### [TRY IT]
Skip the pictures. Transcribe exactly the lines from the line containing "D58N with target Met1, Val2 and Ala3." to the end of the listing.

(RECORDS FOR PROCESSING begins)

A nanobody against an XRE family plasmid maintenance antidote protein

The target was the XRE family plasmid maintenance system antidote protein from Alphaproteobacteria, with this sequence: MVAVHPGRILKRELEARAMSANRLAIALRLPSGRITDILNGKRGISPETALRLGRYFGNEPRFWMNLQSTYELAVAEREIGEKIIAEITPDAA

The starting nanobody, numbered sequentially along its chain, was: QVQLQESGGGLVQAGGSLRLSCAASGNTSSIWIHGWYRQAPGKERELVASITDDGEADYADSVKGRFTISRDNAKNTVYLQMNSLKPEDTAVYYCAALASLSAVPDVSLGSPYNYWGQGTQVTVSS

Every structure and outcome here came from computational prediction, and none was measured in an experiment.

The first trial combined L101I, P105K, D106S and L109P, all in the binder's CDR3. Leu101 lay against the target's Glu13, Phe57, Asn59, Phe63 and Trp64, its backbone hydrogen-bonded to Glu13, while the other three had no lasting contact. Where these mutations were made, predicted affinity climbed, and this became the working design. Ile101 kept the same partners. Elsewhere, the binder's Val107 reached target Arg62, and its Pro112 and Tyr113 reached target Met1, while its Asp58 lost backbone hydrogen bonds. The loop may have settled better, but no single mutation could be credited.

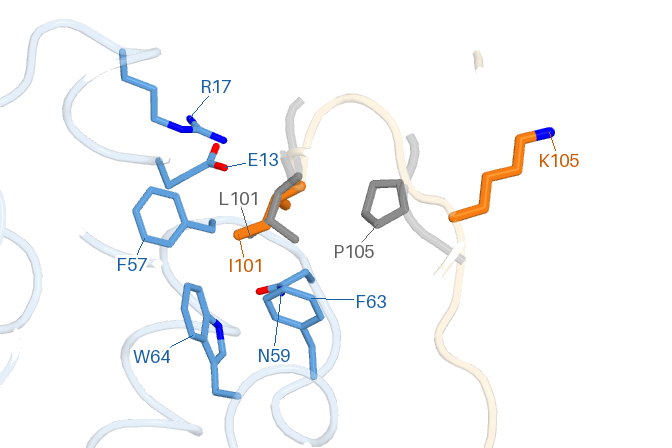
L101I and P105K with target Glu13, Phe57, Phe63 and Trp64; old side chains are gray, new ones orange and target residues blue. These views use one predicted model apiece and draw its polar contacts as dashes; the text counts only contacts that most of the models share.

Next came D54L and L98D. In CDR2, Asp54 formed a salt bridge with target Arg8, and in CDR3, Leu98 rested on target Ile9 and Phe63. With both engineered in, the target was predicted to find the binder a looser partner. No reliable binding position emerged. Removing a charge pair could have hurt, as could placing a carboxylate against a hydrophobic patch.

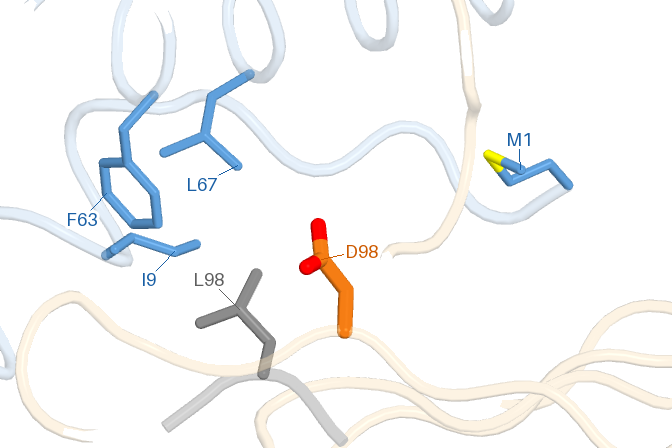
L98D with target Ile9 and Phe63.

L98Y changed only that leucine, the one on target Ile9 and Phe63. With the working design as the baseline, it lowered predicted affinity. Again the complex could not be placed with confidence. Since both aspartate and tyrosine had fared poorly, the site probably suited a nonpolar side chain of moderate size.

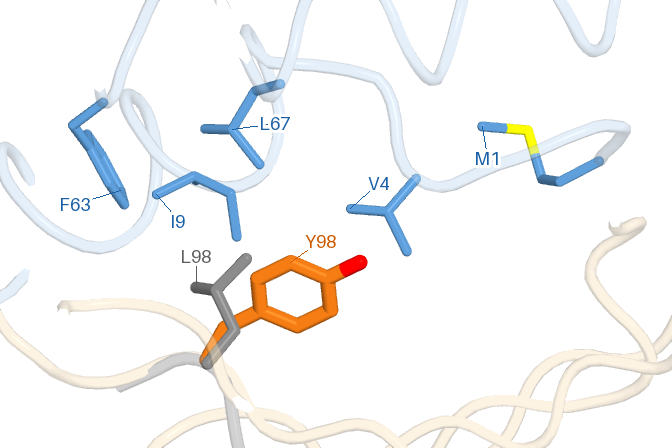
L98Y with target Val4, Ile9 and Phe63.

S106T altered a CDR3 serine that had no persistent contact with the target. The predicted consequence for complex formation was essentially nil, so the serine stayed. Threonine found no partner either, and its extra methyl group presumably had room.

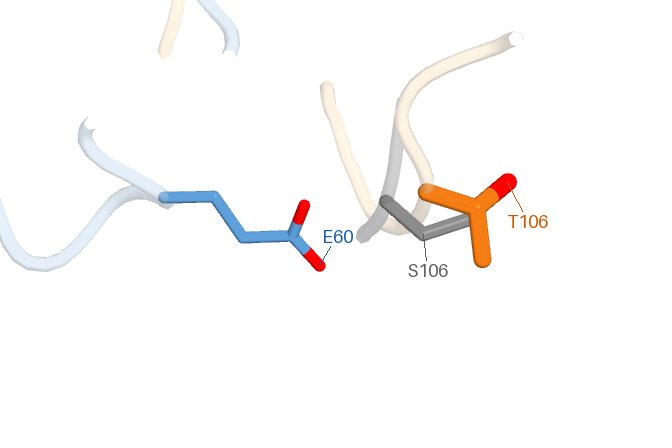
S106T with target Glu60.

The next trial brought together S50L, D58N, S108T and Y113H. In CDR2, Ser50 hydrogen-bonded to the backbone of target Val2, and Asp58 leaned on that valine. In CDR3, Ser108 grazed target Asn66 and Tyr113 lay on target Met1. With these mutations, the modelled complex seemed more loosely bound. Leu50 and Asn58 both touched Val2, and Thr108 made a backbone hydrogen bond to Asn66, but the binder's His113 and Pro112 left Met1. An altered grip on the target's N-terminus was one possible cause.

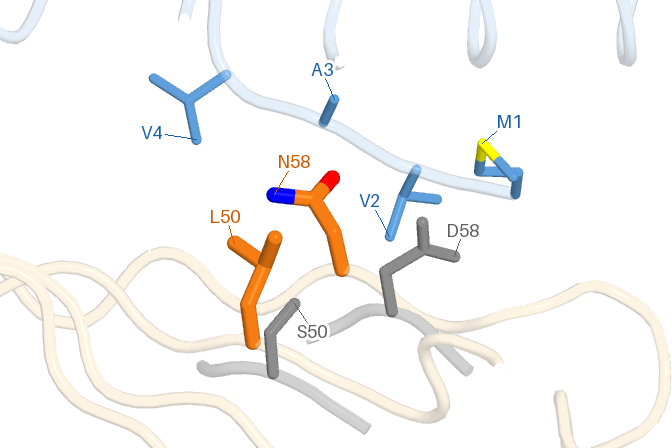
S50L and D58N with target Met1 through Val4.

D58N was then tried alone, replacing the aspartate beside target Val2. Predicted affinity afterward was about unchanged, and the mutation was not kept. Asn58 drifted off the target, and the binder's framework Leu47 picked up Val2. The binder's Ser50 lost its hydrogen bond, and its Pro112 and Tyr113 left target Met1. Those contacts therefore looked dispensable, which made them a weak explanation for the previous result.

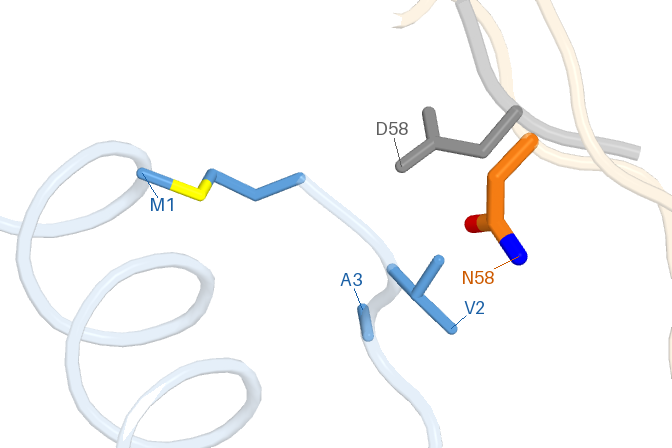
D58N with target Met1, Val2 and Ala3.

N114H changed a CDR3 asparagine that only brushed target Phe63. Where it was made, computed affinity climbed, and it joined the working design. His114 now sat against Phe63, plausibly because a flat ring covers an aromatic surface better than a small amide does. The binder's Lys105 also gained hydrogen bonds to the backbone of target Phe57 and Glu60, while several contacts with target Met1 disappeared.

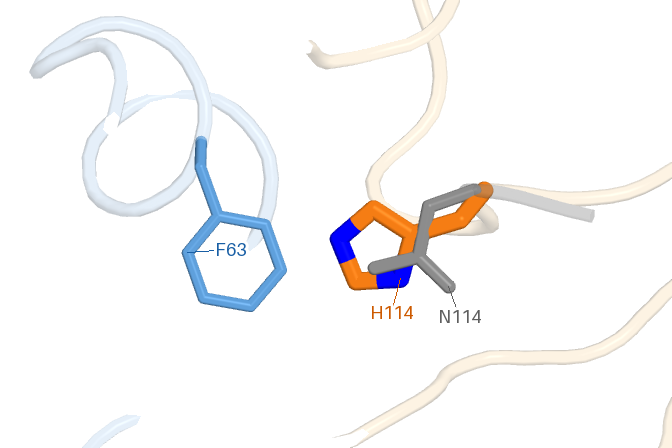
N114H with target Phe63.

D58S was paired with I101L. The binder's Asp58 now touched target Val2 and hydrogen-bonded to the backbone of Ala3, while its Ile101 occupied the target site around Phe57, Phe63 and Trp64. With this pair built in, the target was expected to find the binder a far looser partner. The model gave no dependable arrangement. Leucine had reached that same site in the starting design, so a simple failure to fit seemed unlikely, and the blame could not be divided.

(RECORDS FOR PROCESSING ends)

### [WORKED SOLUTION]
D58N with target Met1, Val2 and Ala3.

N114H changed a CDR3 asparagine that only brushed target Phe63. Where it was made, computed affinity climbed, and it joined the working design. His114 now sat against Phe63, plausibly because a flat ring covers an aromatic surface better than a small amide does. The binder's Lys105 also gained hydrogen bonds to the backbone of target Phe57 and Glu60, while several contacts with target Met1 disappeared.

N114H with target Phe63.

D58S was paired with I101L. The binder's Asp58 now touched target Val2 and hydrogen-bonded to the backbone of Ala3, while its Ile101 occupied the target site around Phe57, Phe63 and Trp64. With this pair built in, the target was expected to find the binder a far looser partner. The model gave no dependable arrangement. Leucine had reached that same site in the starting design, so a simple failure to fit seemed unlikely, and the blame could not be divided.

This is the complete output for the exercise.